Taking a hard look at soft defences against Britain's floodwaters
The humble earthworm may help to ease Britain’s increasing flood risk
Something interesting is happening just under ground in Loddington in Leicestershire, where the Game and Wildlife Conservation Trust has for years investigated ways in which man and nature can live more in harmony.
Elsewhere in Britain, thousands of homeowners have begun the new year miserably, coping with the damage cause by December’s flooding and fearful that the high waters are harbingers of ever more frequent disasters.
Hundreds of millions of pounds have been spent on flood defences, often successfully, if expensively. In some places, though, the defences failed to hold back the waters, while locals in other villages and towns fear defences in one place merely pushes the problem further downstream.
The Allerton Project in Loddington may have part of the solution, where it is researching the impact of farmers abandoning time-honoured traditions of ploughing and, instead, moving to drill tillage plants into the soil.

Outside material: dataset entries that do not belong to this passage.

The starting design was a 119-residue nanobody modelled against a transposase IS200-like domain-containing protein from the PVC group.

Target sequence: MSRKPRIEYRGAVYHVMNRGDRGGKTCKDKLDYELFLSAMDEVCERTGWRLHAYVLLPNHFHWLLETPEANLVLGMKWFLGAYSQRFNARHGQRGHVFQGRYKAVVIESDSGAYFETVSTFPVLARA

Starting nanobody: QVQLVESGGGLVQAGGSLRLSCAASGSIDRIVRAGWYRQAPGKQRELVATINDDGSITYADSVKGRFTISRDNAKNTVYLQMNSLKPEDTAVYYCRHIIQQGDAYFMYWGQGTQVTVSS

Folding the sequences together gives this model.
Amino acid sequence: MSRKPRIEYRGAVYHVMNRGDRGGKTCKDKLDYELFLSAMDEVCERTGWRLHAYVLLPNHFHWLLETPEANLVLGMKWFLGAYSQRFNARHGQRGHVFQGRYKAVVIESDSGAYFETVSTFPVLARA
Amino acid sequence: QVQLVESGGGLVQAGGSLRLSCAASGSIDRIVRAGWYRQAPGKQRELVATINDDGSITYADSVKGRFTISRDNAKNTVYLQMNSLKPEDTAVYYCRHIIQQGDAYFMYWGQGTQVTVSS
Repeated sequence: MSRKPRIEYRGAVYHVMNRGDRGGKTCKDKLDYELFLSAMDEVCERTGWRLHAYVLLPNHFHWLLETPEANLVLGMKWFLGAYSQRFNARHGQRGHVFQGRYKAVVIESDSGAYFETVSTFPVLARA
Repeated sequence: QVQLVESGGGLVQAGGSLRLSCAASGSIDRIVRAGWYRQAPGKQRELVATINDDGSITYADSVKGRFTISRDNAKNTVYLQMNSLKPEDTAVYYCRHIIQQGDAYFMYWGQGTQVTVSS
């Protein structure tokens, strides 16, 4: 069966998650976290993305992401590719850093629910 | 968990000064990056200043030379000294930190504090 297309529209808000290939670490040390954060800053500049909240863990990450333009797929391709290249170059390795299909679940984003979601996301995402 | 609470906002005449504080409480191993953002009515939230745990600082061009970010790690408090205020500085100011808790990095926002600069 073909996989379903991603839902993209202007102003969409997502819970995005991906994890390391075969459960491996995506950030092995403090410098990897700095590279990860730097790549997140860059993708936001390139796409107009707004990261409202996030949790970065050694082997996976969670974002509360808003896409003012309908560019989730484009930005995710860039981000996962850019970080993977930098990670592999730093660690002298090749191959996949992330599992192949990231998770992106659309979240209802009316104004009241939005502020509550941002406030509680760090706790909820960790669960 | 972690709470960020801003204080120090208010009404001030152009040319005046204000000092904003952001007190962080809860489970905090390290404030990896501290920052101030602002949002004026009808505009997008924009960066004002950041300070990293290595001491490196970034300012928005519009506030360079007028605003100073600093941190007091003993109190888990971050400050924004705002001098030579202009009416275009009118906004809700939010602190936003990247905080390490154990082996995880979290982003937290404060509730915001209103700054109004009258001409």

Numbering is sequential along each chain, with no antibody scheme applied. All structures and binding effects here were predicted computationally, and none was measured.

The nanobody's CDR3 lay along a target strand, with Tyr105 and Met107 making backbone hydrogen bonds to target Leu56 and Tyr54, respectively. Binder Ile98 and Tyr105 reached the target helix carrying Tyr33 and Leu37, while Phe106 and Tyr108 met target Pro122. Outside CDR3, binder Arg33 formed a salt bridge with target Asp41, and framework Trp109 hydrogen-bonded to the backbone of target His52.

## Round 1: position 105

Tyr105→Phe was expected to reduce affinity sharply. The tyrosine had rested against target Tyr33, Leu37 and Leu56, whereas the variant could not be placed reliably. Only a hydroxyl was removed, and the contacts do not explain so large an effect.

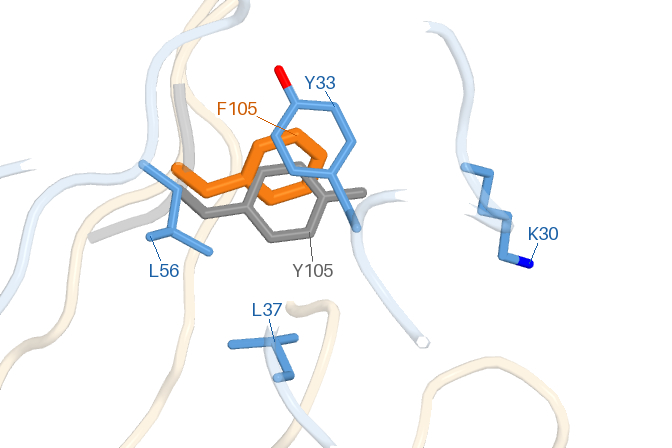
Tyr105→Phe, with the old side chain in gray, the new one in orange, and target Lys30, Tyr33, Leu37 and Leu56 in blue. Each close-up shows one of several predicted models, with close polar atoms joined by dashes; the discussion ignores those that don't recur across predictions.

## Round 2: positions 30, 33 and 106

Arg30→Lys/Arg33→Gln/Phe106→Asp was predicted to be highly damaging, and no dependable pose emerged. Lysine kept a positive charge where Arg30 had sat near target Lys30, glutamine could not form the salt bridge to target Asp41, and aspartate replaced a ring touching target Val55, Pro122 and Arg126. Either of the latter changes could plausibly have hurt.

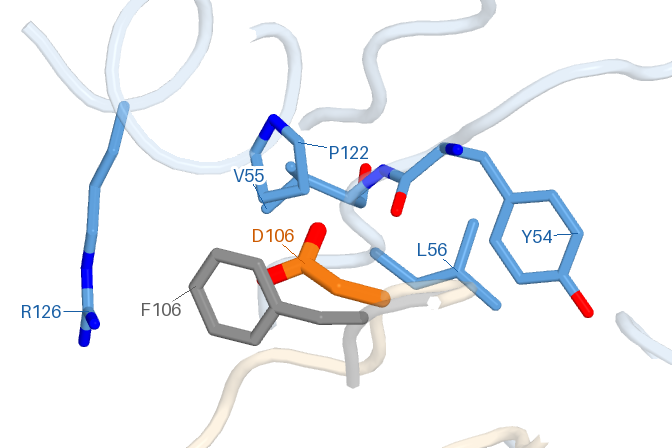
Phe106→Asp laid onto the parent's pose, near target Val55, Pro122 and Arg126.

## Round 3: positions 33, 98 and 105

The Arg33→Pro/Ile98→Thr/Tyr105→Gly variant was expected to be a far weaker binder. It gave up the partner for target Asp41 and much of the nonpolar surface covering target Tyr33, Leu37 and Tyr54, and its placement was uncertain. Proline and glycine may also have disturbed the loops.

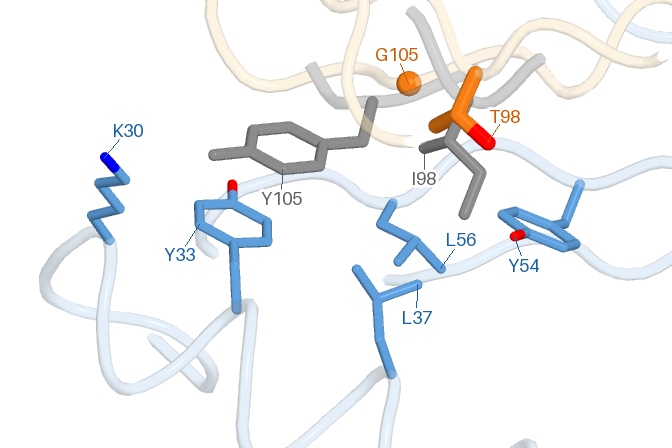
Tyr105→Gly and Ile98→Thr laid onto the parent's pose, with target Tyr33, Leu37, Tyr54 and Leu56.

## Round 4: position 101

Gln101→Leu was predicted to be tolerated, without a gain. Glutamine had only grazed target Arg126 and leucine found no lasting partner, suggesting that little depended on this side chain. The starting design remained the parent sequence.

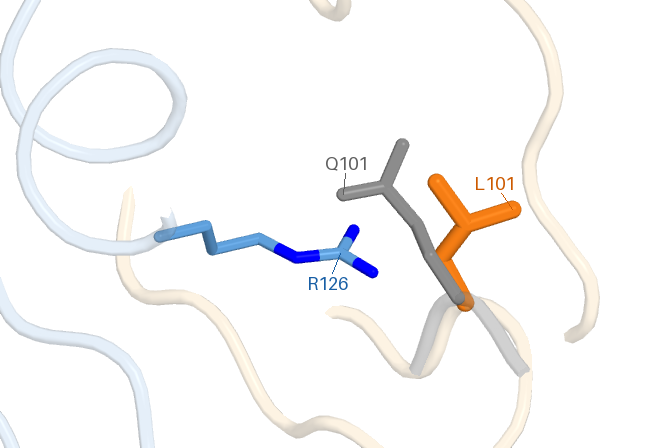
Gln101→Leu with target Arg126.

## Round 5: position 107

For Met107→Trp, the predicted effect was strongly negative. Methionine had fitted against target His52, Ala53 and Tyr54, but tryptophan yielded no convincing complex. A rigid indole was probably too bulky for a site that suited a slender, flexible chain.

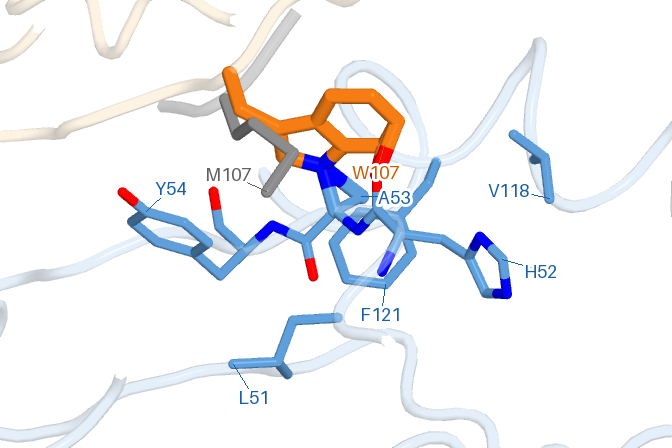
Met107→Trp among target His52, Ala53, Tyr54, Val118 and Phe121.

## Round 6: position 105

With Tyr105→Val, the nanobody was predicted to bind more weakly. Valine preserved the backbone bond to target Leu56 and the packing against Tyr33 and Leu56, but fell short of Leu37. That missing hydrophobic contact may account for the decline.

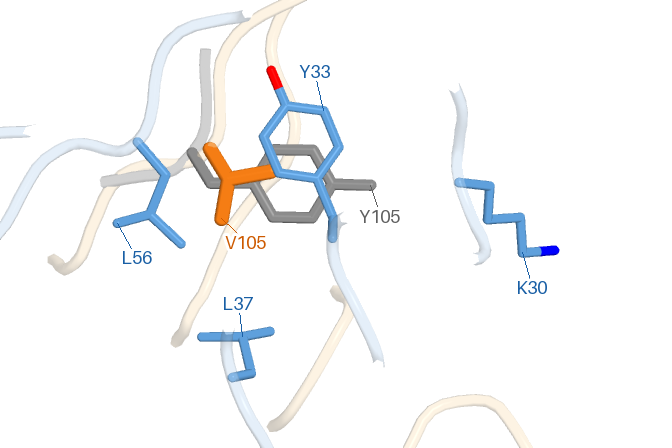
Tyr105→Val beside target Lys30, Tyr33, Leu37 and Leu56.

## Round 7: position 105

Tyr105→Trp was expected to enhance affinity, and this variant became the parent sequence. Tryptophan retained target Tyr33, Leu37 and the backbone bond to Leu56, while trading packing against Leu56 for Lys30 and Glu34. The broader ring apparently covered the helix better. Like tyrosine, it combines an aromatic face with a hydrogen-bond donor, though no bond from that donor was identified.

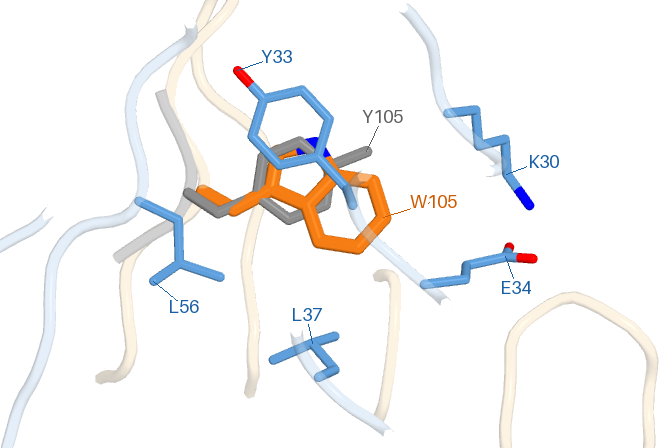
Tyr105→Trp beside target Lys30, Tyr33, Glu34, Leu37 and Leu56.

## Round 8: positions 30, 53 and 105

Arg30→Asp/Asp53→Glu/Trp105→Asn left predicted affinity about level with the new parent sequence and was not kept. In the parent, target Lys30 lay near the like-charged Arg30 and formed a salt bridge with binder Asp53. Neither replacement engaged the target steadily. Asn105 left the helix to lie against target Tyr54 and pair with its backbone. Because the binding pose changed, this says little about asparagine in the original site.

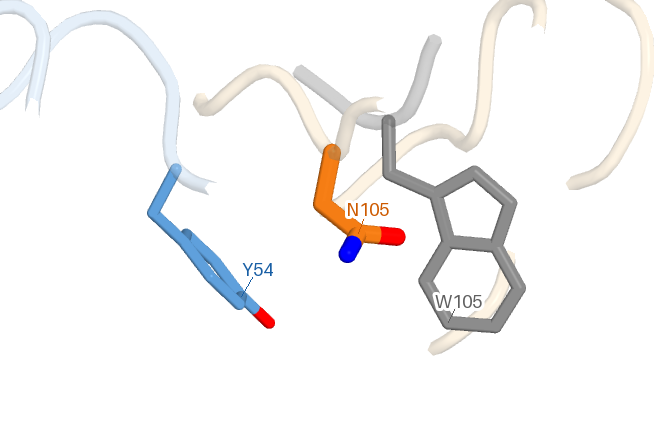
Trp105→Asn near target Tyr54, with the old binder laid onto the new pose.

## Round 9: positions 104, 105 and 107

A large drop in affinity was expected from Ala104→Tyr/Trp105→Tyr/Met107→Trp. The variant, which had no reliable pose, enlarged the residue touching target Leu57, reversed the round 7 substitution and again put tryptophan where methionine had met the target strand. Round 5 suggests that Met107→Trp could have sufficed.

The change – already regarded as normal practice among half of British farmers – has significant effects. “It reduces the impact of rain on soil as it hits and helps the earthworm numbers to build up,” says the trust’s Alastair Leake.
Earthworms “don’t like being ploughed very much”, he says, adding that where the soil is left to itself their numbers increase by 20-fold in just a few years with dramatic improvements, too, in the soil’s ability to absorb water.
“They particularly like the trash on the surface, bits of chopped straw. They will pull this straw together into little piles called middens and they pull this down into the soil and create a really porous structure.”
Last month, the British Meteorological Office raised eyebrows when it said that last year was not the wettest yet experienced in Britain.
Accepting that it was the wettest year on record in England, the Met Office said it was third wettest for Wales, just the 17th for Scotland, while Northern Ireland enjoyed – or suffered – just its 40th wettest 12 months.
In the parish of Loddington and Launde, Allerton’s farm manager Phil Jarvis has kept his own records over 20 years. These show that rainfall there in 2012 was 1,036mm, far ahead of the previous record of 859mm recorded in 2000.
Leake says the Met Office figures do not point out that the rain fell in a shorter period of time – the first four months were dry. “We did have an average year, but the rain was squeezed in in the rest of the year.”
However, the flooding in most places is caused by just a 10 per cent rise in the peak-flow of many rivers, according to the Environment Agency. If water can be held up on farmland, thus arriving in rivers over a longer period of time, then disasters can be averted.
In Northumbria, some simple but rather effective measures have been put in place in Belford, which has been plagued by flooding since 1877. Five crises between 2007 and 2009 decimated the town’s shopkeepers.
So-called “soft defences”, rather than expensive water-barriers, have been created, where farmers have co-operated with the environment agency to create temporary ponds on the edges of fields to store water. Woodland planting has helped, too.
Zig-zag patterned wooden dams slow the passage of water in drains, trapping sediment, but also offering a boon to newts and frogs, while even a beaver dam is playing its role in slowing nature’s fury as it hurtles towards the Northumbrian town.
In some places, bands of willow, known as “willow hurdles”, have been laid across the flood-plain to offer roughness to the landscape, doubling the time that it takes for water to travel downstream.
In Cumbria, the Newton Rigg Agricultural College is encouraging local farmers to use grassland aerators attached to the back of a tractor to create small holes by punching through the turf on compacted farmland. Such measures benefit neighbours because the water becomes more of a sponge but, the college says, it also benefits the farmers because the land stays drier and is accessible by machinery for longer.
The Loddington and Belford experiments offer a template for the future, where an increasingly cash-strapped Whitehall will be unable to meet ever-growing demands from flood-risk towns for protection.
Total rainfall may not increase significantly in Britain over the next 30 years, but there seems little doubt, scientists say, that it will become ever more concentrated into torrential downpours during winter months.
Nevertheless, the department of environment, food and rural affairs remains agnostic, but willing to be convinced about the measures, pointing that evidence that “soft” defences have local benefits is strong, but less so for a full river catchment.